■ **EXERCISE BRIEF**
Lines from the one with "And if Met38" up to and including the one with "## Variant 3: Ile10, Ser49 and Thr50" are to be copied exactly from the records below, without their pictures.

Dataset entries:
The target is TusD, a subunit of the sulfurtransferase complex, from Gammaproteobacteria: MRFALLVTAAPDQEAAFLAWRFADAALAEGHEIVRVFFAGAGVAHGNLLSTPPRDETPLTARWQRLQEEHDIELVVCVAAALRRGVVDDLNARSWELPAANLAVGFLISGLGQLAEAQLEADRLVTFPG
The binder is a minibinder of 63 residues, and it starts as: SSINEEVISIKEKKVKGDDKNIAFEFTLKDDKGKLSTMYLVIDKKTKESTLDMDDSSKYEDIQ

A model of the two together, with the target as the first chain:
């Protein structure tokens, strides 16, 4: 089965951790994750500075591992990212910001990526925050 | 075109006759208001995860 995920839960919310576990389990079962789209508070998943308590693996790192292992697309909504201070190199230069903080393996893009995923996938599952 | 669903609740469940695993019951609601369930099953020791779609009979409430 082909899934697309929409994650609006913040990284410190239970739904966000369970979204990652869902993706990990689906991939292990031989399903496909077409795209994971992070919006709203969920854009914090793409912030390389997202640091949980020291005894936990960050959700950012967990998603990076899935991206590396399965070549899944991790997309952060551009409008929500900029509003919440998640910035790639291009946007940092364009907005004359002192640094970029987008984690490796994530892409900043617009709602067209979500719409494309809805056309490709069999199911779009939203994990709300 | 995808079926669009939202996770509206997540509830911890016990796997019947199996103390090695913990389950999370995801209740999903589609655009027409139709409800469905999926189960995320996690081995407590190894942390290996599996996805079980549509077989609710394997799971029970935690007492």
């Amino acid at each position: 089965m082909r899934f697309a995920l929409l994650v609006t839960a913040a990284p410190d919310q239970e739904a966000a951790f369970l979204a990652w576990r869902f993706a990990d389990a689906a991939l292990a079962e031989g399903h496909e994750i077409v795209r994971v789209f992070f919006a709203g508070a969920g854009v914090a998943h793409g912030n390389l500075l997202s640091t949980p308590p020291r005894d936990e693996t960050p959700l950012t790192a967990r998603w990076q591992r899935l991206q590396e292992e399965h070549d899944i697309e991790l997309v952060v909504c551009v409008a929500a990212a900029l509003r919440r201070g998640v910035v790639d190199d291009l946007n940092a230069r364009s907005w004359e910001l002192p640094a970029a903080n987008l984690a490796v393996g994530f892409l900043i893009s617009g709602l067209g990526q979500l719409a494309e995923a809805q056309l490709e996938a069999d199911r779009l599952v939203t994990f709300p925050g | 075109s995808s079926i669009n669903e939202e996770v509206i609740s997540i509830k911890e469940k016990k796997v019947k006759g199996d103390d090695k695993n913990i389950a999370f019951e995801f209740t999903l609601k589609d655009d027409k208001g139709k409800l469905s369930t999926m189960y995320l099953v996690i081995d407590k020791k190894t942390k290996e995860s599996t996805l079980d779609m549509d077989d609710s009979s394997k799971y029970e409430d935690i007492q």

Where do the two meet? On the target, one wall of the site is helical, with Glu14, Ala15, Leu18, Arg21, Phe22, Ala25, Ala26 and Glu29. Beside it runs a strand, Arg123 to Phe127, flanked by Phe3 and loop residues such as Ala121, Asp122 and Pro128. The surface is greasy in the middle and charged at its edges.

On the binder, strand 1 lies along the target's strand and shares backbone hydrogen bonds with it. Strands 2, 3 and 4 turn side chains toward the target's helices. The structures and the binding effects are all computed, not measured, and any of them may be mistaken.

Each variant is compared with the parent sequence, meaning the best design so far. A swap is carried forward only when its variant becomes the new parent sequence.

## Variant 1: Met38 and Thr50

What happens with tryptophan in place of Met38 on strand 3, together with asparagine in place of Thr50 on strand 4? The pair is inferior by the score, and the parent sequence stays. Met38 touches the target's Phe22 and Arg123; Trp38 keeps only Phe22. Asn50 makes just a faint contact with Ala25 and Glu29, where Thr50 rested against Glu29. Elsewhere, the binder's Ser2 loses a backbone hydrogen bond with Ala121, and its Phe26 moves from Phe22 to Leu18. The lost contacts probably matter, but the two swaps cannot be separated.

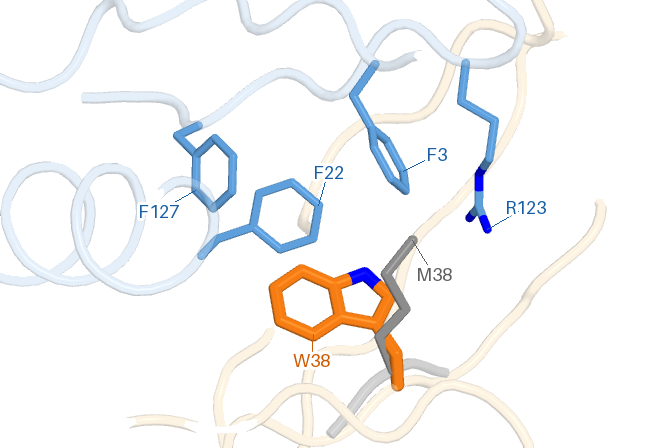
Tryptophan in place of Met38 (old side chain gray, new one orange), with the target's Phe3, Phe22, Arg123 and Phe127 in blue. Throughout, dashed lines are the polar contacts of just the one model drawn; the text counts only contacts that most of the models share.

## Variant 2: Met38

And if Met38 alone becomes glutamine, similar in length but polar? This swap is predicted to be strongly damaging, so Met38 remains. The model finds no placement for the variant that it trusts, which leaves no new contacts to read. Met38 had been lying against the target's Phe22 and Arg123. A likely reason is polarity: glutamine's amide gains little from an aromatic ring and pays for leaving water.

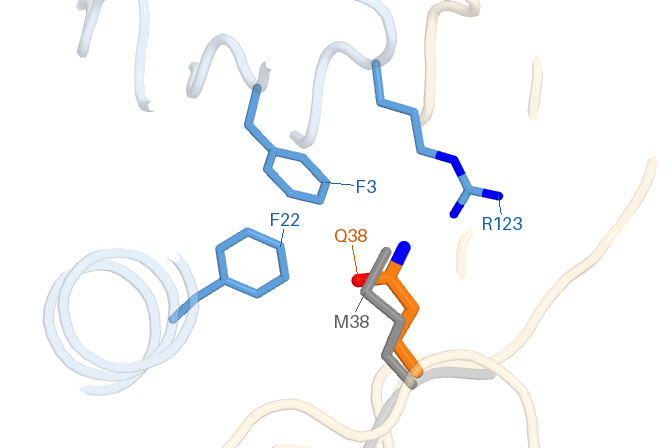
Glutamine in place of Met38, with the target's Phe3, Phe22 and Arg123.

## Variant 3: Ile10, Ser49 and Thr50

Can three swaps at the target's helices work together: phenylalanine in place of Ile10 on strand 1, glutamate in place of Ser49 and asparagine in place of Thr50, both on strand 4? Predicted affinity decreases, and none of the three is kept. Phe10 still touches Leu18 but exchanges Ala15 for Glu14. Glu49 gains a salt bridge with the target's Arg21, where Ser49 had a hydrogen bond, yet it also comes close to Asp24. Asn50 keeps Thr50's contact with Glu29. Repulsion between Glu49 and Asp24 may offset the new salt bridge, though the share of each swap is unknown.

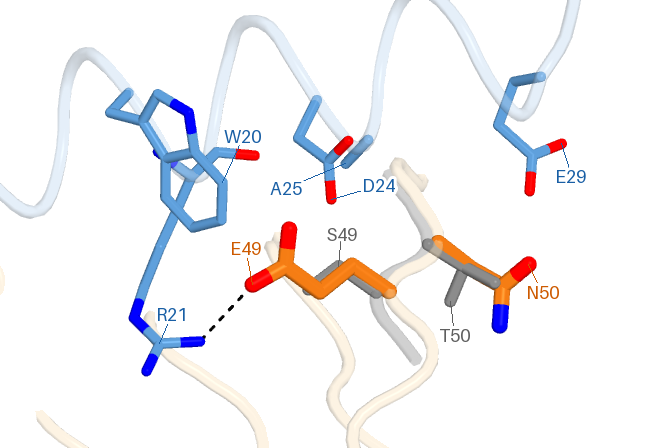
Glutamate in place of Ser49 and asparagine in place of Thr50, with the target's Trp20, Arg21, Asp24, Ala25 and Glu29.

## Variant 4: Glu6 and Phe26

■ **THE ANSWER**
And if Met38 alone becomes glutamine, similar in length but polar? This swap is predicted to be strongly damaging, so Met38 remains. The model finds no placement for the variant that it trusts, which leaves no new contacts to read. Met38 had been lying against the target's Phe22 and Arg123. A likely reason is polarity: glutamine's amide gains little from an aromatic ring and pays for leaving water.

Glutamine in place of Met38, with the target's Phe3, Phe22 and Arg123.

## Variant 3: Ile10, Ser49 and Thr50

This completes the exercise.